Chitralada Royal Villa (พระตำหนักจิตรลดารโหฐาน; ) is a royal villa located within Dusit Palace. This villa was permanent-residence of King Bhumibol Adulyadej (Rama IX), the longest-serving monarch of Thailand and Queen Sirikit. He moved there after the death of his older brother, King Rama VIII in the Grand Palace. The palace grounds, which are surrounded by a moat and guarded by the royal guards, also contain the Chitralada School, initially established for the children of the royal family and palace staff. Chitralada Royal Villa has a Chitralada railway station which served for the royal family who lived in the villa.
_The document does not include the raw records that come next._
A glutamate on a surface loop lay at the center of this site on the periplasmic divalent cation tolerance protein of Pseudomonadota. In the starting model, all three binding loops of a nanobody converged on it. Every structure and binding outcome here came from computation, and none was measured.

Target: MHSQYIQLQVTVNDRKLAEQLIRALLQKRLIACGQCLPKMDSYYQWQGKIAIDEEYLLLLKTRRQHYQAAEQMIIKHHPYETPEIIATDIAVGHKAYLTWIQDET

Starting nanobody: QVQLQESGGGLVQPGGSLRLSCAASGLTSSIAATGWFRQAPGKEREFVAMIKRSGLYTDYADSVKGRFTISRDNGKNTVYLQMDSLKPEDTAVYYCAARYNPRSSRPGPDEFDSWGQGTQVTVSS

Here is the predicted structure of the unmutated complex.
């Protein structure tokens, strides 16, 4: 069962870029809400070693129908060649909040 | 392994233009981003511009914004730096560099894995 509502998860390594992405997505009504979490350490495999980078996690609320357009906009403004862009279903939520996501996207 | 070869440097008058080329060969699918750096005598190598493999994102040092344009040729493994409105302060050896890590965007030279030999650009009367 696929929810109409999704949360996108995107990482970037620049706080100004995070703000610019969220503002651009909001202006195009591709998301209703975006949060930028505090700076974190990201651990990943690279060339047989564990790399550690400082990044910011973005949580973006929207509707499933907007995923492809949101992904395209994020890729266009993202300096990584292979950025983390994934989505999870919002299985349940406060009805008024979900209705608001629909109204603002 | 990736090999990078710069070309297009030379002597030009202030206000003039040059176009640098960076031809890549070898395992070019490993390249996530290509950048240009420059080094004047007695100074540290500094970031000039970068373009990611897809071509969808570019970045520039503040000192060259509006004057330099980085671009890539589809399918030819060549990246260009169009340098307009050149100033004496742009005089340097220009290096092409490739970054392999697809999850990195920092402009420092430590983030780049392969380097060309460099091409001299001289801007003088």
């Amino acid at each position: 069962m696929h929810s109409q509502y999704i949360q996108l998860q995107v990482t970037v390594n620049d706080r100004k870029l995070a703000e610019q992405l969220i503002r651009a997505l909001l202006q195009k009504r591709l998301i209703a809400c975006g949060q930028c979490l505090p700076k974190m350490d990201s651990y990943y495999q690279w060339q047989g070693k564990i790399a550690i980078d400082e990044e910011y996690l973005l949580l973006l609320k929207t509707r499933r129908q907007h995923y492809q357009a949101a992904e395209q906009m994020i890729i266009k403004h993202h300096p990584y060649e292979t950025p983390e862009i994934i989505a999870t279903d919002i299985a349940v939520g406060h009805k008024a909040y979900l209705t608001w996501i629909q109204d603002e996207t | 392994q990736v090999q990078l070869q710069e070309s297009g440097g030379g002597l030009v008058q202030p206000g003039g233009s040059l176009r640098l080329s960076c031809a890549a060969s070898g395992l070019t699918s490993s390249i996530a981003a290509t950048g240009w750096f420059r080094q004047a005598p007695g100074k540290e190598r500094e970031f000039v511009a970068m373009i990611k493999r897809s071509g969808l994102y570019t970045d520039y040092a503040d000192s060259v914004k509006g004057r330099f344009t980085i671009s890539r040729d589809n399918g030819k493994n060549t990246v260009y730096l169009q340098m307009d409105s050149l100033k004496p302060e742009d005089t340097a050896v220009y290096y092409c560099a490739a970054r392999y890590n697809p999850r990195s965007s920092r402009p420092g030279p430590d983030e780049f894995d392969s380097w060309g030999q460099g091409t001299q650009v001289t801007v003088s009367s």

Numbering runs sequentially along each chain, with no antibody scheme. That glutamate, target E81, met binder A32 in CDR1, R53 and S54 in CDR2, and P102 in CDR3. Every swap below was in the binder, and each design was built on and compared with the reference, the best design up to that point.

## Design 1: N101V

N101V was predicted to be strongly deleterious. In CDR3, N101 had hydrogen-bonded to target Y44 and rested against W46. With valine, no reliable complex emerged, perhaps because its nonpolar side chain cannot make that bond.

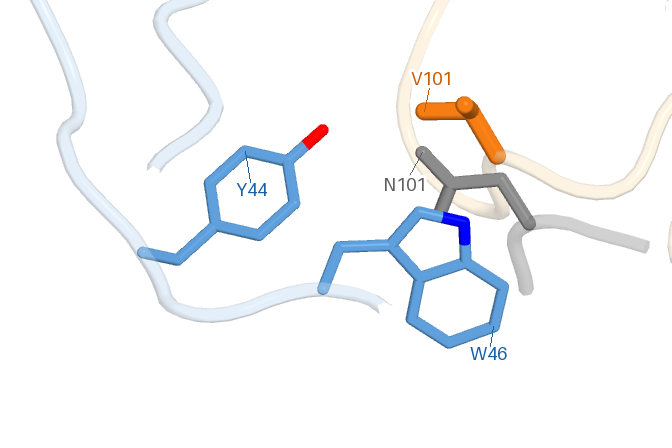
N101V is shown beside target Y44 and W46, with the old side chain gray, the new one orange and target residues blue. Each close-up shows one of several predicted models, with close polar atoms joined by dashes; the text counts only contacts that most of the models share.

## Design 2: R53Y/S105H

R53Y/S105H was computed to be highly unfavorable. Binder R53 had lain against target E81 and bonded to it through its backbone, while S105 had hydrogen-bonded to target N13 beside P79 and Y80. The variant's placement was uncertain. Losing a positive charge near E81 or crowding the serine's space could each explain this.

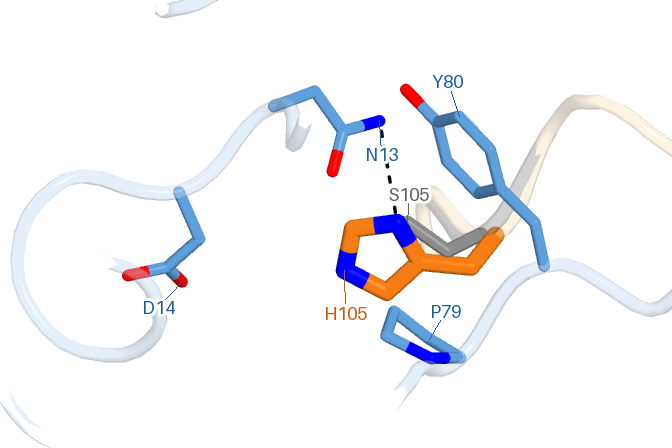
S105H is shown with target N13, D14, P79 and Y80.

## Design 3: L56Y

Prince Dipangkorn Rasmijoti was a pupil in the Chitralada School, the school is considered the most exclusive in Thailand.

Queen Mother Sirikit resided in the palace until her death in October 2025.

== History ==
The main building of the palace is a two-storey building, built in the reign of Rama VI. The palace was the residence of Rama VI. Chitralada School, was founded in 1958.

A dairy farm and factories were built as the King Bhumibol Adulyadej was interested in agriculture and agricultural industries. Research centers on agricultural products were also founded to provide training for farmers. "Chitralada" is used as the brandname for many products from the palace.

Visitors need to obtain a pass to enter.